Dataset records:
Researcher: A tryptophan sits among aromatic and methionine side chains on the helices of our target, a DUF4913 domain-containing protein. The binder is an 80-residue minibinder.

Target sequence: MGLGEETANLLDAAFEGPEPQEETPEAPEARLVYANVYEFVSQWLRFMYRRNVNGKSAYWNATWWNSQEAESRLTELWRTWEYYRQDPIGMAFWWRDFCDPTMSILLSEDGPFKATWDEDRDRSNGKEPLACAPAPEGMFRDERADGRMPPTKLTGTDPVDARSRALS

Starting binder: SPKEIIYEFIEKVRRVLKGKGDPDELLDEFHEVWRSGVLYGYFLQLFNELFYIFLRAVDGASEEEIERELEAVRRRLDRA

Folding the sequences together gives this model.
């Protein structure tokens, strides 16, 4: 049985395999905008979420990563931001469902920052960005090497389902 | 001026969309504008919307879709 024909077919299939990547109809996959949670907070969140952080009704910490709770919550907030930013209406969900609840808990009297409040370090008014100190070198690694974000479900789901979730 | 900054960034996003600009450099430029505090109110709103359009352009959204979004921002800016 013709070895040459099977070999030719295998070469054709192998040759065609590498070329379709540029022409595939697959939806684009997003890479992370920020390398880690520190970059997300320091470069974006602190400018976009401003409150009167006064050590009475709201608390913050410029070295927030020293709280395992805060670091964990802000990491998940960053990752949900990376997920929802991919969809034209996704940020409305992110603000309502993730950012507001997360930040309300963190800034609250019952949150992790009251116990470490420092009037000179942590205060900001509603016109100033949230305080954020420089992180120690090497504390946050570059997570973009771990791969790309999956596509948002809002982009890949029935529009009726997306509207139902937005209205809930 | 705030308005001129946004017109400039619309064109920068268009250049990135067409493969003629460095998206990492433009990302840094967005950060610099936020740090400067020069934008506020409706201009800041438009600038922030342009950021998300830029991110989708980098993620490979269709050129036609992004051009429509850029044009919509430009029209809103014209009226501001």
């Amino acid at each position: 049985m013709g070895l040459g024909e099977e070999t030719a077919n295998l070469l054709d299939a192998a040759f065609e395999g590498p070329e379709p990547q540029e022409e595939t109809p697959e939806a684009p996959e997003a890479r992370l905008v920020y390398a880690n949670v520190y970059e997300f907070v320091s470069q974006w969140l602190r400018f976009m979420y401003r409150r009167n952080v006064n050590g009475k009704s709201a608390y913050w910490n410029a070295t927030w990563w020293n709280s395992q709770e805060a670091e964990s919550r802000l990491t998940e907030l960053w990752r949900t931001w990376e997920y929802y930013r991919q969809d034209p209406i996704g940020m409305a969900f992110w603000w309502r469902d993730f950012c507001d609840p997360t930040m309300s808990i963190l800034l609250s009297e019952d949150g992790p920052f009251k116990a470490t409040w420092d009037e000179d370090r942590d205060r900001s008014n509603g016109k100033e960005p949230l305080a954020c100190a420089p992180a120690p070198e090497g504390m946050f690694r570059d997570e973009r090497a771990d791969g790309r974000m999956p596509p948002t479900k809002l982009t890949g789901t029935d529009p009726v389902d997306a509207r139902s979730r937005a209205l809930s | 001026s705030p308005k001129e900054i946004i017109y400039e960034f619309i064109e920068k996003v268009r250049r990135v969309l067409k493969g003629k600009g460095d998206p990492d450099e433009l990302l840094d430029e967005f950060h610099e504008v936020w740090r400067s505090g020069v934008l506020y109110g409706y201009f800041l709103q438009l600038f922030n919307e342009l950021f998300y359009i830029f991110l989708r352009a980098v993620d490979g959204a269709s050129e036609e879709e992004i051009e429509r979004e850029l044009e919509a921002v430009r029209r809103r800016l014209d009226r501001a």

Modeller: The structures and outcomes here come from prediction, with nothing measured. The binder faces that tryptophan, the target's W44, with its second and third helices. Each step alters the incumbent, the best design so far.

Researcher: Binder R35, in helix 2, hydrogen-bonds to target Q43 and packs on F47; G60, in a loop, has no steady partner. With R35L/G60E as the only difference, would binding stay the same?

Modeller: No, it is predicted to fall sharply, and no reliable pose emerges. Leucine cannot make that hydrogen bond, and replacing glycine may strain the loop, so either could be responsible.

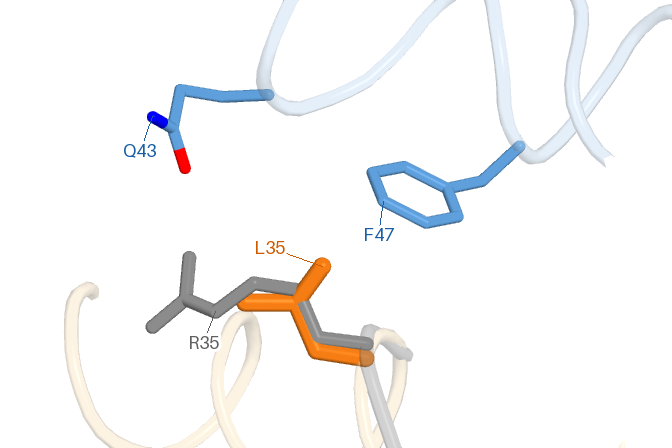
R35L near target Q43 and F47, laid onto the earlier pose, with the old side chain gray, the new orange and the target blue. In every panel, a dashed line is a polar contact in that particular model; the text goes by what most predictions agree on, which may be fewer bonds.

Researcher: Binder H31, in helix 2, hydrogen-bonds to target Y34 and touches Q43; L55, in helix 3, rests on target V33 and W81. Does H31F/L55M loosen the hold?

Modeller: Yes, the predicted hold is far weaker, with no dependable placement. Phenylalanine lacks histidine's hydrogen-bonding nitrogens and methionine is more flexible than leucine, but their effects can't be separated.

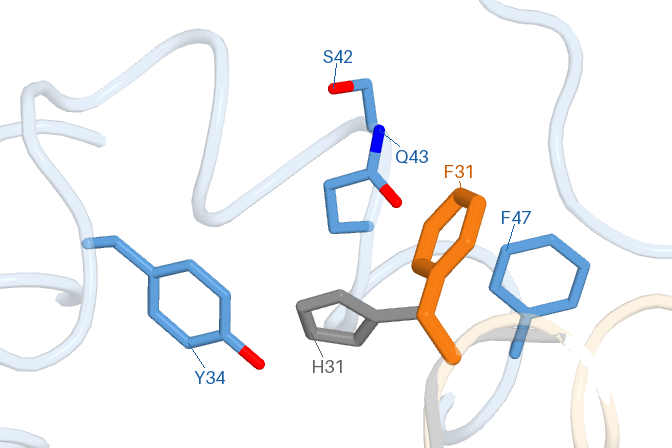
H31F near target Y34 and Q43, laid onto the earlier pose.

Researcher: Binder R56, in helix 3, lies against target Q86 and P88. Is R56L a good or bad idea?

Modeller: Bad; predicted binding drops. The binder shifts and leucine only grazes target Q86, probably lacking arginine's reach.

Your instructions:
Return a copy of each line of the material that holds the word "near".

Task answer:
R35L near target Q43 and F47, laid onto the earlier pose, with the old side chain gray, the new orange and the target blue. In every panel, a dashed line is a polar contact in that particular model; the text goes by what most predictions agree on, which may be fewer bonds.
H31F near target Y34 and Q43, laid onto the earlier pose.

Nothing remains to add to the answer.